## DATASET RECORDS
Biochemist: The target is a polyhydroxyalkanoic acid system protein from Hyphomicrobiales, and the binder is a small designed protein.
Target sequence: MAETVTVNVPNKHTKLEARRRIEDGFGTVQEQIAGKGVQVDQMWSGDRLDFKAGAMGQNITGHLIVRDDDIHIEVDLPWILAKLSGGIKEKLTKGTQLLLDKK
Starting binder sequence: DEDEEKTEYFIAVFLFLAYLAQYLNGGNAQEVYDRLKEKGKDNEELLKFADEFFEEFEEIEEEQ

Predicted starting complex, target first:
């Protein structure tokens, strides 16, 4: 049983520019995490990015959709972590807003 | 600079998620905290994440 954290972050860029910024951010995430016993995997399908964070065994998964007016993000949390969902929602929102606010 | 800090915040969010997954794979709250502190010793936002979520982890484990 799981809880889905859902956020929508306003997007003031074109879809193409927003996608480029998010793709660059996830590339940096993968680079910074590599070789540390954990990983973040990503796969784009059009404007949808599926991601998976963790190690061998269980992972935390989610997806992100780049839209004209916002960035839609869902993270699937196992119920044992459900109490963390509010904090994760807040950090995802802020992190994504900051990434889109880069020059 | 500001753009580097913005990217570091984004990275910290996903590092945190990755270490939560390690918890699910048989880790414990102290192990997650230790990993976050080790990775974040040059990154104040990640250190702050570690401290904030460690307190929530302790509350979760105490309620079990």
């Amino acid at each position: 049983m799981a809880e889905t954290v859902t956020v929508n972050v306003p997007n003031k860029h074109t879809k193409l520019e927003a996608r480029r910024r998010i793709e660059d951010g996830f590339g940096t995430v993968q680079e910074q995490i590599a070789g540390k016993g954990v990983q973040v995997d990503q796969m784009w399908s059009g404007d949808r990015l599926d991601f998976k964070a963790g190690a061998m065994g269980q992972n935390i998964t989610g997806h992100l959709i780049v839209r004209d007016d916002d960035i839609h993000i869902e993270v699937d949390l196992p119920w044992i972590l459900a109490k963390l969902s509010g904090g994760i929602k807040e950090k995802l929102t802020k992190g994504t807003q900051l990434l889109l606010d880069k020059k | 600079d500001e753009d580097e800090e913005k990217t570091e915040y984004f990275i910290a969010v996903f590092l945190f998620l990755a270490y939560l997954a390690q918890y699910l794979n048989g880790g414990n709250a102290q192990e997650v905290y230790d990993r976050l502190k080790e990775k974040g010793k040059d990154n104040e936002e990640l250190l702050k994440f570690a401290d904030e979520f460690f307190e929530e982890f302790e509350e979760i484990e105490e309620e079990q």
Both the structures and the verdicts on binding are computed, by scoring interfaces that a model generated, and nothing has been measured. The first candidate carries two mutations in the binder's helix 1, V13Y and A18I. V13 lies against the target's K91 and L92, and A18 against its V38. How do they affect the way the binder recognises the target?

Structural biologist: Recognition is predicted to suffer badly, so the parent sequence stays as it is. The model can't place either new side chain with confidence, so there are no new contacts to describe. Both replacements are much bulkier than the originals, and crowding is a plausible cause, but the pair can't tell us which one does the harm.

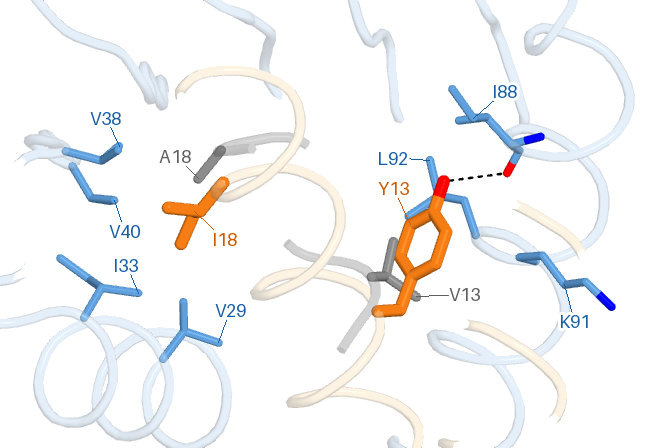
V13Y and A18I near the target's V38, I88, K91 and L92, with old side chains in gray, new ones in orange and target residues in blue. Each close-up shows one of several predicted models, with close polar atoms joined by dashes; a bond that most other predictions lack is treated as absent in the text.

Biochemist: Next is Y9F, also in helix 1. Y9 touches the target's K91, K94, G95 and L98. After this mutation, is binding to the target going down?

--

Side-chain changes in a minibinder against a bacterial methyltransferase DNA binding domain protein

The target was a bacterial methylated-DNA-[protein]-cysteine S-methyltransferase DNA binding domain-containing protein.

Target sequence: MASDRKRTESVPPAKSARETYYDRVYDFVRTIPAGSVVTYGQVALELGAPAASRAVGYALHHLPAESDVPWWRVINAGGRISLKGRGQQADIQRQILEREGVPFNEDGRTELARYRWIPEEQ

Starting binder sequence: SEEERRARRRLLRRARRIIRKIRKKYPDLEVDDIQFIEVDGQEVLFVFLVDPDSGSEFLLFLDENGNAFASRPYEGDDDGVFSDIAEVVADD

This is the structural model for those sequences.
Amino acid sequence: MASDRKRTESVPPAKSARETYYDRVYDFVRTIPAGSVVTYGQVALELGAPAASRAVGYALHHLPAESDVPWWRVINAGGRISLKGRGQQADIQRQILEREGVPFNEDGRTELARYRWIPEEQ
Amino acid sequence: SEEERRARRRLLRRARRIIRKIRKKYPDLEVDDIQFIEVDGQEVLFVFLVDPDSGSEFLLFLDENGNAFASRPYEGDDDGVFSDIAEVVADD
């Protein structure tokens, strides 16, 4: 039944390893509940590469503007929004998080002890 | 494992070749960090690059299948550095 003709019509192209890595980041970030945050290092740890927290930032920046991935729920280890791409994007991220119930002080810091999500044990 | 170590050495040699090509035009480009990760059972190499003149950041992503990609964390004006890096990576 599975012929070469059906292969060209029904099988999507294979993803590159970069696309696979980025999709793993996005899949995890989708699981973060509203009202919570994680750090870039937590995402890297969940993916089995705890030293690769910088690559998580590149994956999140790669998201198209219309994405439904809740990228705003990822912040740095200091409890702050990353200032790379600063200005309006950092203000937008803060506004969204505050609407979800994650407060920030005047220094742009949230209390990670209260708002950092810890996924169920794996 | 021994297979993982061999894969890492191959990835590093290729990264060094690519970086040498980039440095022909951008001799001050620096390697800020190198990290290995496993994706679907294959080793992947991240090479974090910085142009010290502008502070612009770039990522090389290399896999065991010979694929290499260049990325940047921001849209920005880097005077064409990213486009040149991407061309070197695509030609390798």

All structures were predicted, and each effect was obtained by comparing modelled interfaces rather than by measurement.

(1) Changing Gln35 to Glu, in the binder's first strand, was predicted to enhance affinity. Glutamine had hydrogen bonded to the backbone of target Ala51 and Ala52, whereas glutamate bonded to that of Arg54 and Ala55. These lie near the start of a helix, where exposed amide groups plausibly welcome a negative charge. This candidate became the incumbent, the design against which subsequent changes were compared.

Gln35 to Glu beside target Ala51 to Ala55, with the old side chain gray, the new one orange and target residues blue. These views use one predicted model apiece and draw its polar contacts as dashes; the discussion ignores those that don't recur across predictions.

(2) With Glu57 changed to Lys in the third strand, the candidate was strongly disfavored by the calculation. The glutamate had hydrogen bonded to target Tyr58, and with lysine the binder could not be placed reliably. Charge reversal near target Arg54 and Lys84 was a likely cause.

## ACTIVITY
Take the lines above from the one containing "16, 4: 039944390893509940590469503007929004998080002890" down to the one containing "All structures were", and transcribe them exactly, both ends included.

## ANSWER SECTION
């Protein structure tokens, strides 16, 4: 039944390893509940590469503007929004998080002890 | 494992070749960090690059299948550095 003709019509192209890595980041970030945050290092740890927290930032920046991935729920280890791409994007991220119930002080810091999500044990 | 170590050495040699090509035009480009990760059972190499003149950041992503990609964390004006890096990576 599975012929070469059906292969060209029904099988999507294979993803590159970069696309696979980025999709793993996005899949995890989708699981973060509203009202919570994680750090870039937590995402890297969940993916089995705890030293690769910088690559998580590149994956999140790669998201198209219309994405439904809740990228705003990822912040740095200091409890702050990353200032790379600063200005309006950092203000937008803060506004969204505050609407979800994650407060920030005047220094742009949230209390990670209260708002950092810890996924169920794996 | 021994297979993982061999894969890492191959990835590093290729990264060094690519970086040498980039440095022909951008001799001050620096390697800020190198990290290995496993994706679907294959080793992947991240090479974090910085142009010290502008502070612009770039990522090389290399896999065991010979694929290499260049990325940047921001849209920005880097005077064409990213486009040149991407061309070197695509030609390798």

All structures were predicted, and each effect was obtained by comparing modelled interfaces rather than by measurement.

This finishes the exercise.